Source material below:

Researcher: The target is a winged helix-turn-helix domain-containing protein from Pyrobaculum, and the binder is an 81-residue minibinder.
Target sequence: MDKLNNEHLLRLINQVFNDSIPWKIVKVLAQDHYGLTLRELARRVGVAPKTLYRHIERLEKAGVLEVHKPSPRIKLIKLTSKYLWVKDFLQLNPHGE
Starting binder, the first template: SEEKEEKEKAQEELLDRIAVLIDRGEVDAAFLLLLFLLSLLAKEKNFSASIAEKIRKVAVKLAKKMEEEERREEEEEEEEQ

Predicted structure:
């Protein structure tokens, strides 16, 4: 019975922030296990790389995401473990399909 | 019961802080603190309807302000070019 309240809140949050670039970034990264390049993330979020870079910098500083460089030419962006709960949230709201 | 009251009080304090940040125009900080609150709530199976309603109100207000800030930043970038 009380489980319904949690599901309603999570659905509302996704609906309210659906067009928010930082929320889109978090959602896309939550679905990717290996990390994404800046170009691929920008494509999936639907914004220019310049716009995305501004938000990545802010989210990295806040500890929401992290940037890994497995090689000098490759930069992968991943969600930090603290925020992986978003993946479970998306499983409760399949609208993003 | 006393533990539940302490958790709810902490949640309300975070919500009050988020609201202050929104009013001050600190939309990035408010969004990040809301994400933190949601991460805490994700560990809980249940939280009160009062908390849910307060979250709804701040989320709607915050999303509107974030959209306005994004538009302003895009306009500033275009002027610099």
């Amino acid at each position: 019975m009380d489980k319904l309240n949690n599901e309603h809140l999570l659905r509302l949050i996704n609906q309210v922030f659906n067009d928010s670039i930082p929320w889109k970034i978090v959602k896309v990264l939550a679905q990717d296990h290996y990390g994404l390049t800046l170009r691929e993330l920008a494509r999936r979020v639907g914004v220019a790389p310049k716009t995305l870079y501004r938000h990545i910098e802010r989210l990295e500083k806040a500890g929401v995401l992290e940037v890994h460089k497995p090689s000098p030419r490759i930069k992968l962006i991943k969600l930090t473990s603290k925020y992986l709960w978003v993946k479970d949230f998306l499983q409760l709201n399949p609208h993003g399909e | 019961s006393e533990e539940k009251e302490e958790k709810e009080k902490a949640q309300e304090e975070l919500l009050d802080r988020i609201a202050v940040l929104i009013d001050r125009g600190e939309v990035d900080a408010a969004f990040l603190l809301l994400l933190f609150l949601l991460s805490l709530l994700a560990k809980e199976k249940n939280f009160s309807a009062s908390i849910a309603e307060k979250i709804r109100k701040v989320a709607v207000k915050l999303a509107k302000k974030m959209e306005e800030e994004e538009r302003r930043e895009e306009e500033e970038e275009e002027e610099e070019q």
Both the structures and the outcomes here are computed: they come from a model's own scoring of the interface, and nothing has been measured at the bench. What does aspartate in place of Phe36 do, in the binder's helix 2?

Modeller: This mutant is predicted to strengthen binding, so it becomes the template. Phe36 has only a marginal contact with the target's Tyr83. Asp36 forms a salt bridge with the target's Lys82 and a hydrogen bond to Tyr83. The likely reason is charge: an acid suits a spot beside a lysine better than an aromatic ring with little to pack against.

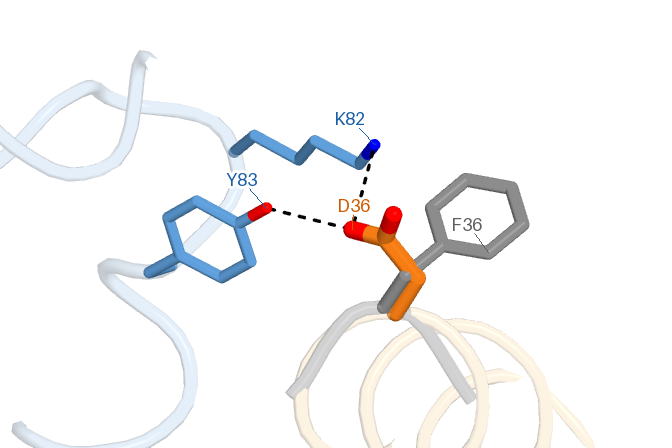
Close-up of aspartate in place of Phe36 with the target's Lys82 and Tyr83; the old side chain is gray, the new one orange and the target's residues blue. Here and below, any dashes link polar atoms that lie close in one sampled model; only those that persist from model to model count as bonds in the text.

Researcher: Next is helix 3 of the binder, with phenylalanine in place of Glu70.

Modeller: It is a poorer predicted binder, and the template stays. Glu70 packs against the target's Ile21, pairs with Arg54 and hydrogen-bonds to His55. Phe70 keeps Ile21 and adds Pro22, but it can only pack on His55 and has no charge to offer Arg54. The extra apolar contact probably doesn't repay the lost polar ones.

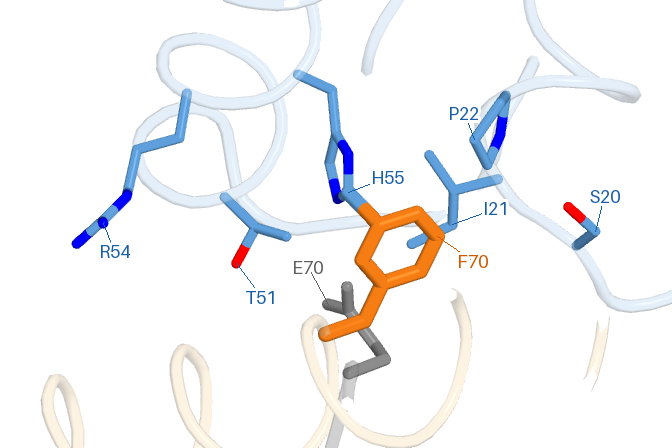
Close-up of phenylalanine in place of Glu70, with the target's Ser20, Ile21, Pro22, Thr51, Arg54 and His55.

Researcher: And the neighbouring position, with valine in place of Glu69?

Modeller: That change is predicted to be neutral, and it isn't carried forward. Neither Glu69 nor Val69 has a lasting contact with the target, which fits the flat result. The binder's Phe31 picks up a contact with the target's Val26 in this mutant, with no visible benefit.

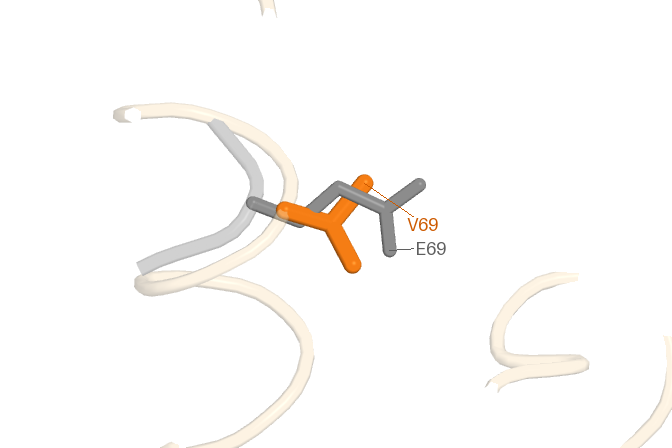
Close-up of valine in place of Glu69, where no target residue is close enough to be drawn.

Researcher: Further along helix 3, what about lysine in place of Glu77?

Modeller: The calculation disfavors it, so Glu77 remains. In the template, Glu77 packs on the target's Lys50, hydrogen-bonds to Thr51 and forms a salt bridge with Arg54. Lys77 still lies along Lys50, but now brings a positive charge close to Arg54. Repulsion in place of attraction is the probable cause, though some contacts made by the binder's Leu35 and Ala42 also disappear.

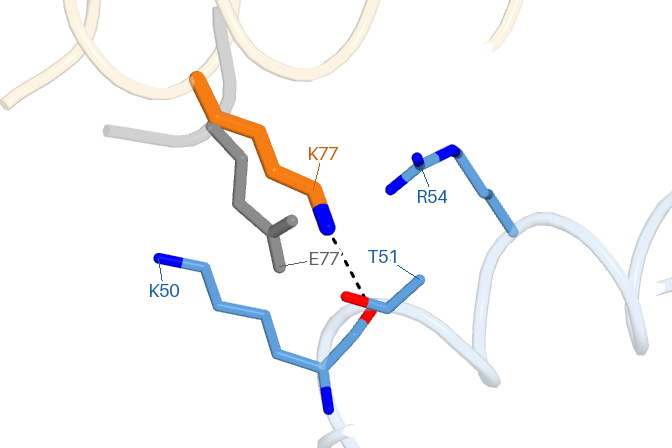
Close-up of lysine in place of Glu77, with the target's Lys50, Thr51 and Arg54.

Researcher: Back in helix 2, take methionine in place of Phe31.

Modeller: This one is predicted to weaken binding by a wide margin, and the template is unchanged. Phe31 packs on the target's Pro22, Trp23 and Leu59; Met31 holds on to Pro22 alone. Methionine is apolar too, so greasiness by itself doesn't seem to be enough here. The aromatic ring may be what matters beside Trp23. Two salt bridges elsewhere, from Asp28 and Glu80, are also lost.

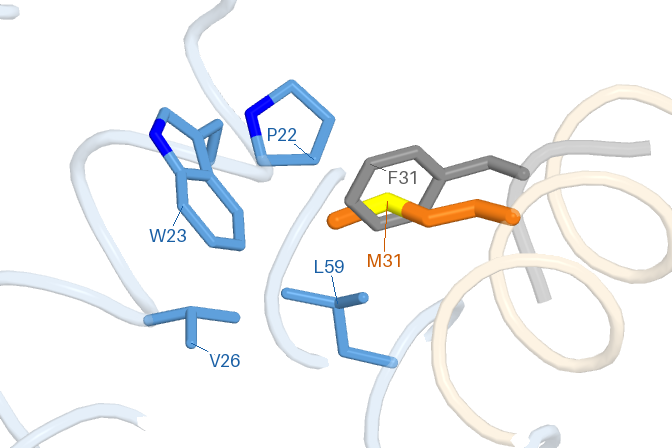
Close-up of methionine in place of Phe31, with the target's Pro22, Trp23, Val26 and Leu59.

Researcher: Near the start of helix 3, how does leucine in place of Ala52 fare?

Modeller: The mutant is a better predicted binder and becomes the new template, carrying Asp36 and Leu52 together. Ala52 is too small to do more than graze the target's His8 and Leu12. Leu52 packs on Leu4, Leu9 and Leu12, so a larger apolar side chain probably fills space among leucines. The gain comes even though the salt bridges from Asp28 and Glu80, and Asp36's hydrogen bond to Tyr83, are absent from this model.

End of Source material.

• [Task objective] Keep the pictures out and write out the records exactly.

• [Response below]
Researcher: The target is a winged helix-turn-helix domain-containing protein from Pyrobaculum, and the binder is an 81-residue minibinder.
Target sequence: MDKLNNEHLLRLINQVFNDSIPWKIVKVLAQDHYGLTLRELARRVGVAPKTLYRHIERLEKAGVLEVHKPSPRIKLIKLTSKYLWVKDFLQLNPHGE
Starting binder, the first template: SEEKEEKEKAQEELLDRIAVLIDRGEVDAAFLLLLFLLSLLAKEKNFSASIAEKIRKVAVKLAKKMEEEERREEEEEEEEQ

Predicted structure:
């Protein structure tokens, strides 16, 4: 019975922030296990790389995401473990399909 | 019961802080603190309807302000070019 309240809140949050670039970034990264390049993330979020870079910098500083460089030419962006709960949230709201 | 009251009080304090940040125009900080609150709530199976309603109100207000800030930043970038 009380489980319904949690599901309603999570659905509302996704609906309210659906067009928010930082929320889109978090959602896309939550679905990717290996990390994404800046170009691929920008494509999936639907914004220019310049716009995305501004938000990545802010989210990295806040500890929401992290940037890994497995090689000098490759930069992968991943969600930090603290925020992986978003993946479970998306499983409760399949609208993003 | 006393533990539940302490958790709810902490949640309300975070919500009050988020609201202050929104009013001050600190939309990035408010969004990040809301994400933190949601991460805490994700560990809980249940939280009160009062908390849910307060979250709804701040989320709607915050999303509107974030959209306005994004538009302003895009306009500033275009002027610099």
């Amino acid at each position: 019975m009380d489980k319904l309240n949690n599901e309603h809140l999570l659905r509302l949050i996704n609906q309210v922030f659906n067009d928010s670039i930082p929320w889109k970034i978090v959602k896309v990264l939550a679905q990717d296990h290996y990390g994404l390049t800046l170009r691929e993330l920008a494509r999936r979020v639907g914004v220019a790389p310049k716009t995305l870079y501004r938000h990545i910098e802010r989210l990295e500083k806040a500890g929401v995401l992290e940037v890994h460089k497995p090689s000098p030419r490759i930069k992968l962006i991943k969600l930090t473990s603290k925020y992986l709960w978003v993946k479970d949230f998306l499983q409760l709201n399949p609208h993003g399909e | 019961s006393e533990e539940k009251e302490e958790k709810e009080k902490a949640q309300e304090e975070l919500l009050d802080r988020i609201a202050v940040l929104i009013d001050r125009g600190e939309v990035d900080a408010a969004f990040l603190l809301l994400l933190f609150l949601l991460s805490l709530l994700a560990k809980e199976k249940n939280f009160s309807a009062s908390i849910a309603e307060k979250i709804r109100k701040v989320a709607v207000k915050l999303a509107k302000k974030m959209e306005e800030e994004e538009r302003r930043e895009e306009e500033e970038e275009e002027e610099e070019q």
Both the structures and the outcomes here are computed: they come from a model's own scoring of the interface, and nothing has been measured at the bench. What does aspartate in place of Phe36 do, in the binder's helix 2?

Modeller: This mutant is predicted to strengthen binding, so it becomes the template. Phe36 has only a marginal contact with the target's Tyr83. Asp36 forms a salt bridge with the target's Lys82 and a hydrogen bond to Tyr83. The likely reason is charge: an acid suits a spot beside a lysine better than an aromatic ring with little to pack against.

Close-up of aspartate in place of Phe36 with the target's Lys82 and Tyr83; the old side chain is gray, the new one orange and the target's residues blue. Here and below, any dashes link polar atoms that lie close in one sampled model; only those that persist from model to model count as bonds in the text.

Researcher: Next is helix 3 of the binder, with phenylalanine in place of Glu70.

Modeller: It is a poorer predicted binder, and the template stays. Glu70 packs against the target's Ile21, pairs with Arg54 and hydrogen-bonds to His55. Phe70 keeps Ile21 and adds Pro22, but it can only pack on His55 and has no charge to offer Arg54. The extra apolar contact probably doesn't repay the lost polar ones.

Close-up of phenylalanine in place of Glu70, with the target's Ser20, Ile21, Pro22, Thr51, Arg54 and His55.

Researcher: And the neighbouring position, with valine in place of Glu69?

Modeller: That change is predicted to be neutral, and it isn't carried forward. Neither Glu69 nor Val69 has a lasting contact with the target, which fits the flat result. The binder's Phe31 picks up a contact with the target's Val26 in this mutant, with no visible benefit.

Close-up of valine in place of Glu69, where no target residue is close enough to be drawn.

Researcher: Further along helix 3, what about lysine in place of Glu77?

Modeller: The calculation disfavors it, so Glu77 remains. In the template, Glu77 packs on the target's Lys50, hydrogen-bonds to Thr51 and forms a salt bridge with Arg54. Lys77 still lies along Lys50, but now brings a positive charge close to Arg54. Repulsion in place of attraction is the probable cause, though some contacts made by the binder's Leu35 and Ala42 also disappear.

Close-up of lysine in place of Glu77, with the target's Lys50, Thr51 and Arg54.

Researcher: Back in helix 2, take methionine in place of Phe31.

Modeller: This one is predicted to weaken binding by a wide margin, and the template is unchanged. Phe31 packs on the target's Pro22, Trp23 and Leu59; Met31 holds on to Pro22 alone. Methionine is apolar too, so greasiness by itself doesn't seem to be enough here. The aromatic ring may be what matters beside Trp23. Two salt bridges elsewhere, from Asp28 and Glu80, are also lost.

Close-up of methionine in place of Phe31, with the target's Pro22, Trp23, Val26 and Leu59.

Researcher: Near the start of helix 3, how does leucine in place of Ala52 fare?

Modeller: The mutant is a better predicted binder and becomes the new template, carrying Asp36 and Leu52 together. Ala52 is too small to do more than graze the target's His8 and Leu12. Leu52 packs on Leu4, Leu9 and Leu12, so a larger apolar side chain probably fills space among leucines. The gain comes even though the salt bridges from Asp28 and Glu80, and Asp36's hydrogen bond to Tyr83, are absent from this model.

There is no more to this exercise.